Dr. Schwartz characterizes the FDA’s approval of rapid HIV as a waived
test as a “major wake-up call and one of the factors increasing the sense
of urgency in the industry for developing GLPs for waived testing.” But
in his view, the waived testing performance problem isn’t because of the
tests on the market. “Many of the tests are excellent. It’s how
the tests are used and ensuring the user performs the testing correctly,”
Dr. Schwartz emphasizes. “But from an analytical standpoint, the tests
are solid in their performance. Many of the tests are used in hospitals as point-of-care
tests.”
As for whether the CLIAC-developed GLPs improve the quality of waived testing
performance, only time—and data from the CMS’ continuing random
surveys of waived sites—will tell. “Education has its place,”
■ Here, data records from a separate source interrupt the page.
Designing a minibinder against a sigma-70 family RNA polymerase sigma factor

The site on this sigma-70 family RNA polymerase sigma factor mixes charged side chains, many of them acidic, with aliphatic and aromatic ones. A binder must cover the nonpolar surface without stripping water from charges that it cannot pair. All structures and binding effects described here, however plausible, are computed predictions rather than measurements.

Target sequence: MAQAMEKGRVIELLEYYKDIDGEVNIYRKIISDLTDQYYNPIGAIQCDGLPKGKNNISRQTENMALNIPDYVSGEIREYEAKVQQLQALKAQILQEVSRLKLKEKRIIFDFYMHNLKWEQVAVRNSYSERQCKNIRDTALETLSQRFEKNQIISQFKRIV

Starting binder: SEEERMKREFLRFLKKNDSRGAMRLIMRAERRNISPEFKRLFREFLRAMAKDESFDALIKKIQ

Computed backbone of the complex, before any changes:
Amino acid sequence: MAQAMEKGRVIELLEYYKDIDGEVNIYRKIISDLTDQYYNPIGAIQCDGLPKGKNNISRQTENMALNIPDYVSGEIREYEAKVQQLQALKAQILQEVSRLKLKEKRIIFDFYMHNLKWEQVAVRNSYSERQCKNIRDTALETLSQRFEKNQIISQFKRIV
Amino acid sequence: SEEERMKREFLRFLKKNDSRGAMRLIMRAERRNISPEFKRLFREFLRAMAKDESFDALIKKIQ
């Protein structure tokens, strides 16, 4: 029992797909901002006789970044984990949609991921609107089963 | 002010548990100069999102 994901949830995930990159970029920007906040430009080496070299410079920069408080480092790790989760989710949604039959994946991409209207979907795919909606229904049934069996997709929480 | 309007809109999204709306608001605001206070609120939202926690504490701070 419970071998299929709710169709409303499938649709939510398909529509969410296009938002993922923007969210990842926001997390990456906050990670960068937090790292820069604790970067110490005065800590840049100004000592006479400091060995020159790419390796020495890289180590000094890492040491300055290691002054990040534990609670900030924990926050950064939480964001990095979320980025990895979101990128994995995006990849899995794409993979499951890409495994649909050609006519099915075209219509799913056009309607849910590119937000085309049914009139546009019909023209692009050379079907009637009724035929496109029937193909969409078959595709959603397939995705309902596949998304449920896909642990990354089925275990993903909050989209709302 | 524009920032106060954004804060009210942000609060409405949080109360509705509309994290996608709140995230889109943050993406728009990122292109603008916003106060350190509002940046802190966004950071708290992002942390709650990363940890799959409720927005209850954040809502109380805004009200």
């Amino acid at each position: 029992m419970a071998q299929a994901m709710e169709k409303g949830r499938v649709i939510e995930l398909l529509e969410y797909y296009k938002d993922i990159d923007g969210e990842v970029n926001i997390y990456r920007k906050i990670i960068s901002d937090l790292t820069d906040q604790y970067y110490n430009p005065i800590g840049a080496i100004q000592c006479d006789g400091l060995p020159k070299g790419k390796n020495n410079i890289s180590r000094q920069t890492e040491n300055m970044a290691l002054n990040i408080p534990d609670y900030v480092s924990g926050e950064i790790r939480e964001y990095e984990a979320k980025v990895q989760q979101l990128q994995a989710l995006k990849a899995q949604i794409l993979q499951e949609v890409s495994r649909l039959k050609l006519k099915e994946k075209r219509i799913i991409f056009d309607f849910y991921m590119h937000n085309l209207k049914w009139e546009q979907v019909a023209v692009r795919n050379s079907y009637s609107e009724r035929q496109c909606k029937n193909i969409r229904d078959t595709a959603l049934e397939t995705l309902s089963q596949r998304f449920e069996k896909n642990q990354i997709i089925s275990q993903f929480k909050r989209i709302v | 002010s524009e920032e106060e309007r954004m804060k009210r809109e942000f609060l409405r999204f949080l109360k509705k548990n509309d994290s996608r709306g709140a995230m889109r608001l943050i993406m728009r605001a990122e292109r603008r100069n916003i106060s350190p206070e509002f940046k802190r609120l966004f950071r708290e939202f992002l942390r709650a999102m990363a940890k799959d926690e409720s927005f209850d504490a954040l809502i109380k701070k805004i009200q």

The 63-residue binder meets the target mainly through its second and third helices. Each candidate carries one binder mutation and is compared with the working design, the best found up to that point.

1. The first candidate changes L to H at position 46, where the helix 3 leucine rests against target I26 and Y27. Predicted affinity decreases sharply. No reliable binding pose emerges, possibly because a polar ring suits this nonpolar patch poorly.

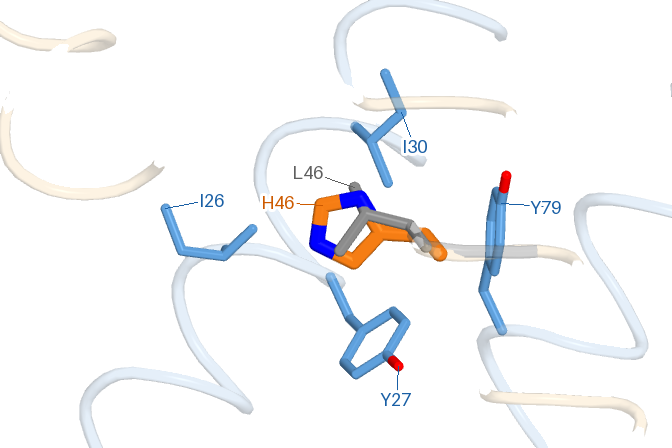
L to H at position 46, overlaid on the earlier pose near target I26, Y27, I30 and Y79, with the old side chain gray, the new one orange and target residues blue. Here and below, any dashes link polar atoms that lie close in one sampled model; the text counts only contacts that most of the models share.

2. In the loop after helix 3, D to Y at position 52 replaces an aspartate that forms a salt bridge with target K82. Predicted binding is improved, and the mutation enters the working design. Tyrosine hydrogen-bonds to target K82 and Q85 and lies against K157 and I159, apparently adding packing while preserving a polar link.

says Ammirati of Ammirati Regulatory Consulting. the whole issue of improving
quality ultimately comes down to compliance. And regulators have to get out
in the field. CMS has shared information that once a waived lab gets inspected
by CLIA surveyors—whether it’s fear or anger or loathing—people
do seem to improve.”
Yost agrees: “Nothing replaces the on-site visits of the surveyors. One-on-one
is always the best mechanism to educate these folks because they are all different,”
she says.
Dr. Root predicts that if future CMS surveys show that waived testing sites
are following the GLPs—and using manufacturers’ instructions, including
QC—then the agency will see the educational approach as successful. “But,”
he says, “if CMS runs into a wall or Congress gets all over the agency
over a negative outcome due to waived testing that hits the media, then Congress
could add an amendment to the CLIA law that further regulates waived testing.”
Karen Lusky is a writer in Brentwood, Tenn.